Confusión y desbarajuste se llevan bien. Unamuno diría que es la parte convexa y la parte cóncava del mismo problema: baja calidad de nuestra clase dirigente, enferma de sectarismo.
Véase la posición del Gobierno frente a las dudas del PP respecto a la conveniencia de cancelar el estado de alarma cuando toca, el 9 de mayo, seis meses después de decretarse. En modo conminativo dice Sánchez que si el PP quiere prorrogarlo debe atreverse a pedirlo en el Congreso y desdecirse de sus vetos anteriores, incluso a las prórrogas.
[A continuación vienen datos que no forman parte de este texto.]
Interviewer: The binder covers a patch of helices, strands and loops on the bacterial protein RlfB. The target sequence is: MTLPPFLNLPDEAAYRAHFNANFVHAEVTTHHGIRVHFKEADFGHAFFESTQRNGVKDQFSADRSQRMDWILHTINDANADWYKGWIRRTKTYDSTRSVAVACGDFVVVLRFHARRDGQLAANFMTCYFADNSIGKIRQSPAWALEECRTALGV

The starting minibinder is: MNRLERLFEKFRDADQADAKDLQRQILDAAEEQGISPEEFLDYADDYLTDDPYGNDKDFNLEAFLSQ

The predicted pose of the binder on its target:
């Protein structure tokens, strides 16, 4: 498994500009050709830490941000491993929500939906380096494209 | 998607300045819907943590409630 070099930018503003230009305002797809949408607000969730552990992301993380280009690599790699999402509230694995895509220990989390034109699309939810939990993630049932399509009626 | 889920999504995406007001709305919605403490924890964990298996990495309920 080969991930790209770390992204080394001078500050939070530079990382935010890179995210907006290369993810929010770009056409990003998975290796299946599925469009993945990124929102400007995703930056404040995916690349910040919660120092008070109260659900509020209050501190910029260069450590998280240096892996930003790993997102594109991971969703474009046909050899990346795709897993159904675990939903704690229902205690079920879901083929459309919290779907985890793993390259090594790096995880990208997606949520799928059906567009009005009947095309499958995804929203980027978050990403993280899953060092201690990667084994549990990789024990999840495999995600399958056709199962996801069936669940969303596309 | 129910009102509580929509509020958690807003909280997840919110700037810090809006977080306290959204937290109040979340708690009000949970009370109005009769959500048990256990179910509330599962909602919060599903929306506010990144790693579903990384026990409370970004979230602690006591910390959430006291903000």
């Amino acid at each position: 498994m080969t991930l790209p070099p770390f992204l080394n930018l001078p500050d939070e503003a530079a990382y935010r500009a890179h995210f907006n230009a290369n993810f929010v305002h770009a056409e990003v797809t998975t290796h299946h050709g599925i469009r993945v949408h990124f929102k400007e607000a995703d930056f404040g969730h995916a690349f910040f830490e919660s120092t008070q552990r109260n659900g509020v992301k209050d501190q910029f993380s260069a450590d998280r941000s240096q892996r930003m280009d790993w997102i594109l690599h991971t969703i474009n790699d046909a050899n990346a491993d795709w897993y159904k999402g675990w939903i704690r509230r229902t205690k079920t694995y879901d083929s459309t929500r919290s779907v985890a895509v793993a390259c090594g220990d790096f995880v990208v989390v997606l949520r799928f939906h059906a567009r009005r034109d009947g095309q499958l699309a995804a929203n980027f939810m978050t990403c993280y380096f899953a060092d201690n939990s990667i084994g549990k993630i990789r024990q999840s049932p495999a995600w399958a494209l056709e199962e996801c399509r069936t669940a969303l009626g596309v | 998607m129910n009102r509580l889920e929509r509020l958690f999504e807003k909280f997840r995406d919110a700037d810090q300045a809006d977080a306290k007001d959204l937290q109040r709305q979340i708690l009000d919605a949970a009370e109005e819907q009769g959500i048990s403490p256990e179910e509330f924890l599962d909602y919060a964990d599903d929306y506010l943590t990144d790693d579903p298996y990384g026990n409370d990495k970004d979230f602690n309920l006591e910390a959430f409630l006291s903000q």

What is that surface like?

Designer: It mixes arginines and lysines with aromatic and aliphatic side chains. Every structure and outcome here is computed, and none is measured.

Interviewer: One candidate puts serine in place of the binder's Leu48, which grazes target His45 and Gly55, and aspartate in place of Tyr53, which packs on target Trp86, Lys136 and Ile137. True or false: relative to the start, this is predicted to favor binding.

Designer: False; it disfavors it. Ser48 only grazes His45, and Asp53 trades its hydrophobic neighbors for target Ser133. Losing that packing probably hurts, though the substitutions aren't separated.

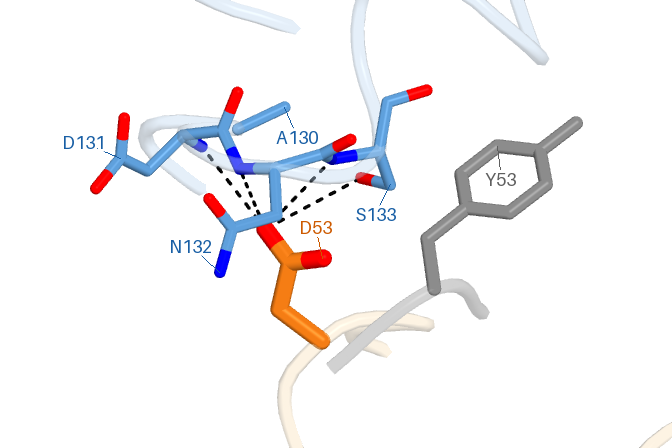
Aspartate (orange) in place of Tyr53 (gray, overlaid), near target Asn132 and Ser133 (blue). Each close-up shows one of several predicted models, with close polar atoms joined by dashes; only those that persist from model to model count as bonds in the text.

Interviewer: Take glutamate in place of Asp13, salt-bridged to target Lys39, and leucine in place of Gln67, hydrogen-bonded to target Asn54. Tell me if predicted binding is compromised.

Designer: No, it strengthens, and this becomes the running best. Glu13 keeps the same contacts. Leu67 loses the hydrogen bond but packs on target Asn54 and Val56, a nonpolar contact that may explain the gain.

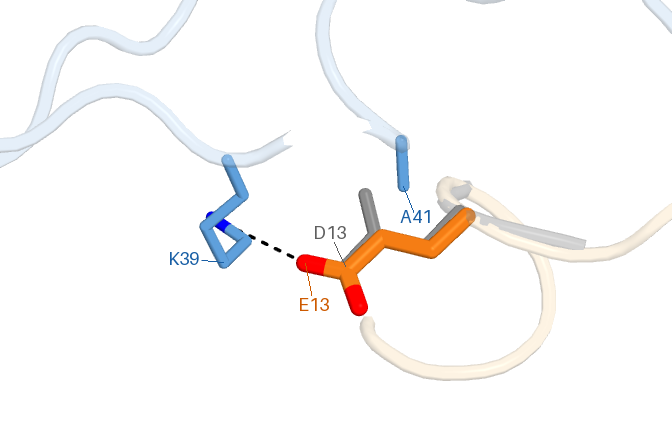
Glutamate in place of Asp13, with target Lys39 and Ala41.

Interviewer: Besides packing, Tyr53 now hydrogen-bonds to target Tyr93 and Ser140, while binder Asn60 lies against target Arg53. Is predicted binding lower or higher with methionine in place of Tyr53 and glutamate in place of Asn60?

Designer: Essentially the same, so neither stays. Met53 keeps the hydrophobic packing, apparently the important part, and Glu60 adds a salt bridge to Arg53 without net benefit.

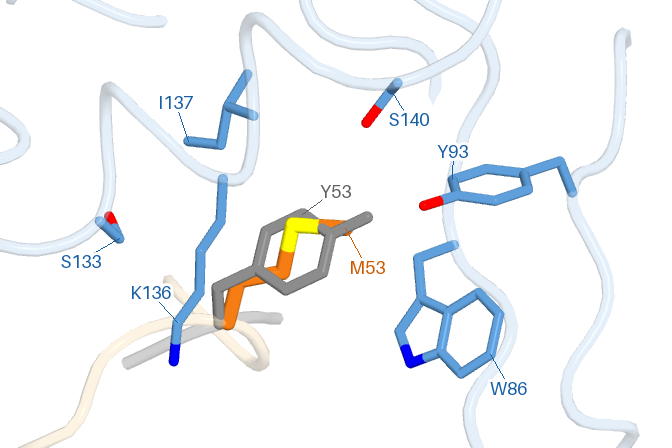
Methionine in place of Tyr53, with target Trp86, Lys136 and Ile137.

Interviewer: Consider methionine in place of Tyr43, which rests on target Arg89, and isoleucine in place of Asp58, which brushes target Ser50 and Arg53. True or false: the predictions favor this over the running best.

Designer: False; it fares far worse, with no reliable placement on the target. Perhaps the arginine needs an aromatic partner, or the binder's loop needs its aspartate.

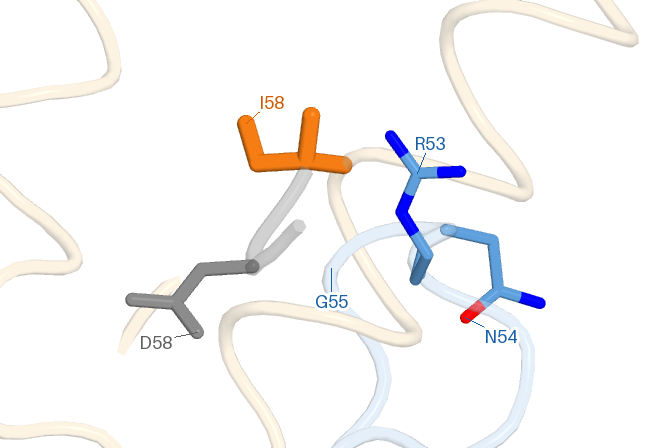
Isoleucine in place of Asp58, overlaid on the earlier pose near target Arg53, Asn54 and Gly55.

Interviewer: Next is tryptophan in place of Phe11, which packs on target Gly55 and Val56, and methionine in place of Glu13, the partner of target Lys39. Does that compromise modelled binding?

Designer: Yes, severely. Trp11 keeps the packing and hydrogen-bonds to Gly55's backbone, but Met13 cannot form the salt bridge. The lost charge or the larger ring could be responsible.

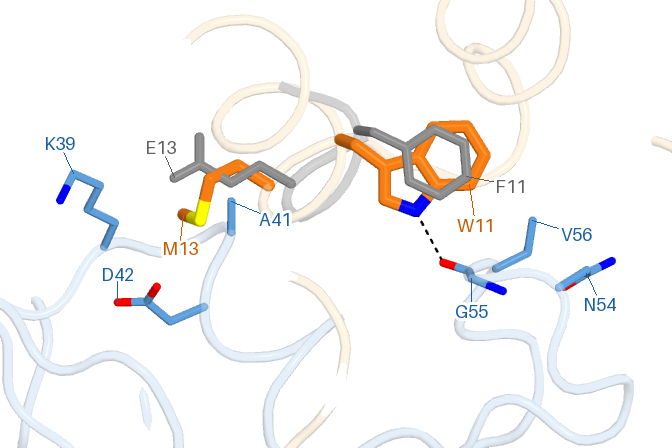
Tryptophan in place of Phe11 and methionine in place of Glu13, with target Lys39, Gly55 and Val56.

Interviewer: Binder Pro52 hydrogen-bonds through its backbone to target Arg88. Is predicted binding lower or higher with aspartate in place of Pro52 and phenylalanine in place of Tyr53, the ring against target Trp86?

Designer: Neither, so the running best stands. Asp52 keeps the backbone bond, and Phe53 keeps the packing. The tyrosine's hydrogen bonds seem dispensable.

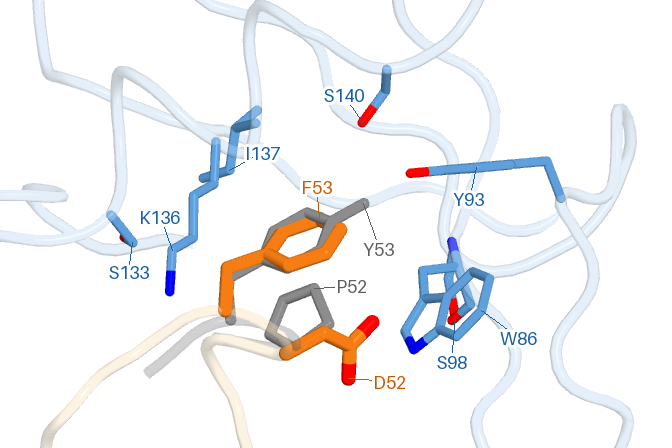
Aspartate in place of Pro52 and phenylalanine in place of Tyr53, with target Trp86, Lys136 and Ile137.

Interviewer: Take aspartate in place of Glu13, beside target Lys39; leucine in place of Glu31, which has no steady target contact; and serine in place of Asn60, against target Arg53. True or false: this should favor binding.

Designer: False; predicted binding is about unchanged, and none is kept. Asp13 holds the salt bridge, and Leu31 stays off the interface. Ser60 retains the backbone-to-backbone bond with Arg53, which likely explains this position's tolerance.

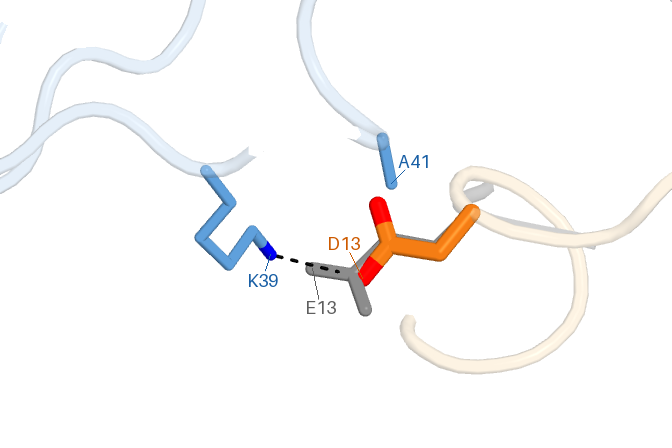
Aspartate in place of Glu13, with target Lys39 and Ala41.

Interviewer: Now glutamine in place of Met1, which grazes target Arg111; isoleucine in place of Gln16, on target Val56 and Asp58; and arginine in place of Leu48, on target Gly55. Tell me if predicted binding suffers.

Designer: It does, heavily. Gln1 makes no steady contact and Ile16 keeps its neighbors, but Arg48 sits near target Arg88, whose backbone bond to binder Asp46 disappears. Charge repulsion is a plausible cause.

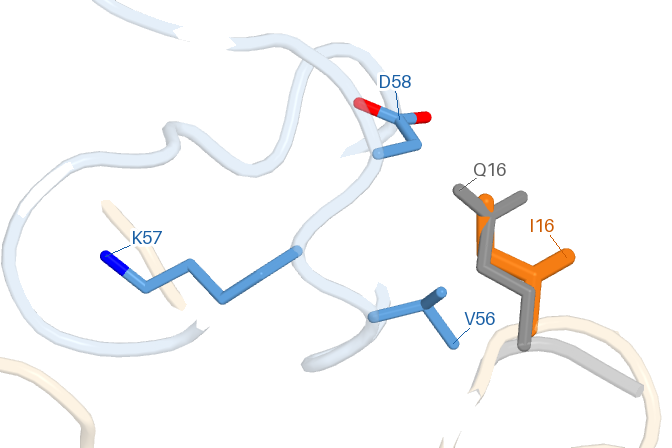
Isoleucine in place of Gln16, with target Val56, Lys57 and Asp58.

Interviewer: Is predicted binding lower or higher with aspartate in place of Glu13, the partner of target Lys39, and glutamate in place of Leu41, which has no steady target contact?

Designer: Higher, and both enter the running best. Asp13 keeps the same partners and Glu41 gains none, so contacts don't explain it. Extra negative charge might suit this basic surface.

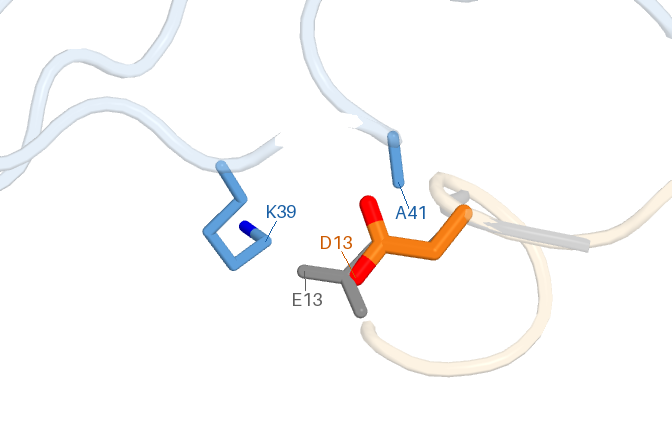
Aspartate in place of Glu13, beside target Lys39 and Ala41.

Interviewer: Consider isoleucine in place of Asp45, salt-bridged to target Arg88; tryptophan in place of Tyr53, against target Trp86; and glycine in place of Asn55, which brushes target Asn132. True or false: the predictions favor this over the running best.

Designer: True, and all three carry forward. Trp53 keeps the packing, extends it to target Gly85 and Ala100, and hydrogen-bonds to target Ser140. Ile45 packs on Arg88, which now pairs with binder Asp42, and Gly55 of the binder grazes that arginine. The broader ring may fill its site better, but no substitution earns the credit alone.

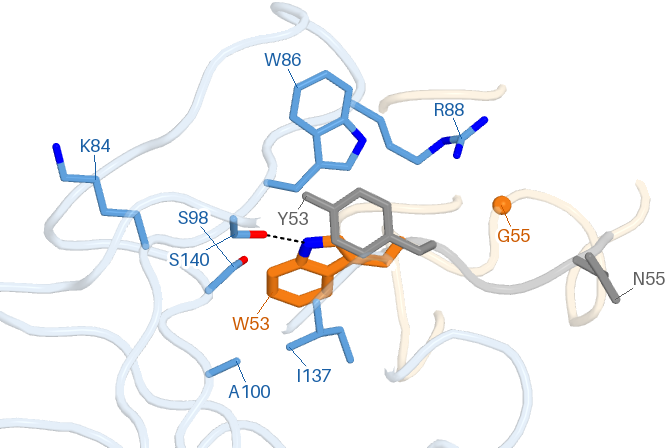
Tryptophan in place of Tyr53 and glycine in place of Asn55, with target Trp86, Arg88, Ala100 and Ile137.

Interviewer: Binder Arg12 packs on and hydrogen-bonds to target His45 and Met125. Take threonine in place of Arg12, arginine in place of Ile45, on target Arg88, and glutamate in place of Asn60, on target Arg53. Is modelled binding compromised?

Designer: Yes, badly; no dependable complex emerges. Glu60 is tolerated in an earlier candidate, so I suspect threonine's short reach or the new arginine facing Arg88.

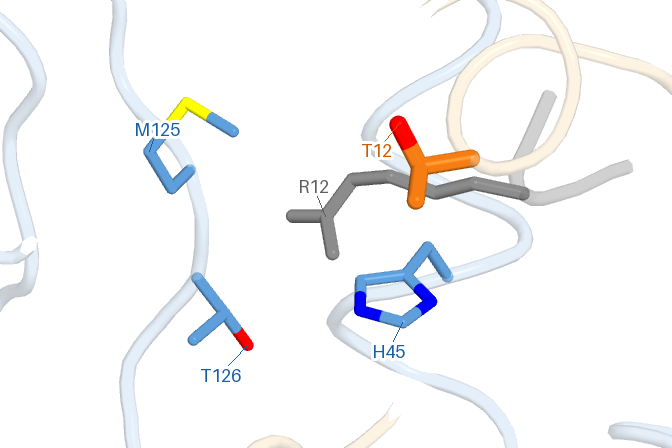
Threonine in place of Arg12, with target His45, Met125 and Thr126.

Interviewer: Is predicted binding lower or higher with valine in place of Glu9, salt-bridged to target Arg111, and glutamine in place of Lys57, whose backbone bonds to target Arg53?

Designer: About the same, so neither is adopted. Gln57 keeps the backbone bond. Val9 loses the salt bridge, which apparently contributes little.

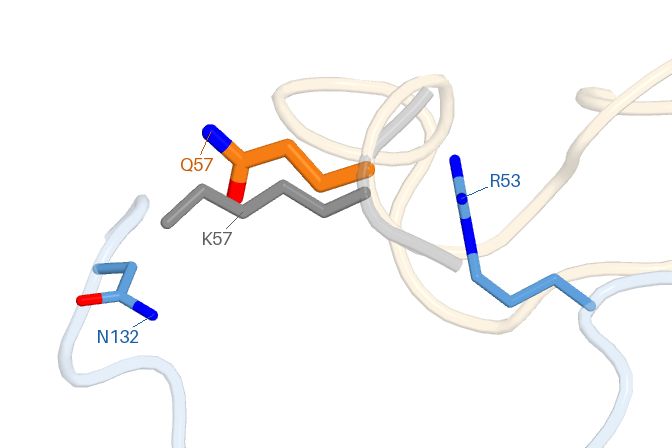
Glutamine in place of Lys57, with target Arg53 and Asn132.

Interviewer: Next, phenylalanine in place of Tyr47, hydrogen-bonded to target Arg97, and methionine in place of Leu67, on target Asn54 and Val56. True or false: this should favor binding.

El Gobierno se acoge a un razonamiento partidista condicionado por la proximidad de las elecciones madrileñas del 4 de mayo, sin plantearlo en el terreno de la conveniencia o la inconveniencia de prolongar los recortes de derechos y libertades por razones de salud pública.
Importan más los votos que las vacunas, y más la lucha por el poder que la unificación de criterios orientada al objetivo común de acabar con la pesadilla. Esa patología también afecta a quienes se colocan al otro lado de la barricada. En ese caso, el PP, a juzgar por su réplica a las acusaciones de Sánchez, cuando dice públicamente que desconfía de datos facilitados por la Comunidad de Madrid sobre contagios. En vez de acreditar la veracidad de dichos datos, Isabel Díaz Ayuso responde “Cree el ladrón que todos son de su condición”.
Pero poco nuevo y útil sobre el retorno a la normalidad anunciado por Moncloa para el 9 de mayo. Lo único claro es algo parecido al vértigo de las Comunidades Autónomas enfrentadas a lo desconocido en pleno azote pandémico.
Lo desconocido viene tras la cancelación de la estrategia común en forma de soporte jurídico de las administraciones territoriales. O sea, el adiós al toque de queda, los cierres perimetrales y la limitación de aforos en las relaciones interpersonales, que eran medidas dictadas desde el poder central con el correspondiente respaldo parlamentario.
La alternativa teórica que se ofrece en este retorno al normal funcionamiento de un Estado descentralizado sería que las autonomías mantengan las restricciones de derechos fundamentales si lo creen conveniente. Pero sólo con una autorización judicial previa ¿Se imaginan la que se puede liar si, en función del contexto socio-sanitario de las distintos territorios, los tribunales superiores de las Comunidades empiezan a dictar sentencias reñidas entre sí?
La solución sería la elaboración preventiva a de unas normas comunes, aunque ya no en sede política como hasta ahora (estados de alarma) , sino en sede judicial, que sigue siendo una reserva de rigor todavía no contaminada por la confusión hermanada con el desbarajuste creados por nuestra banalizada clase política.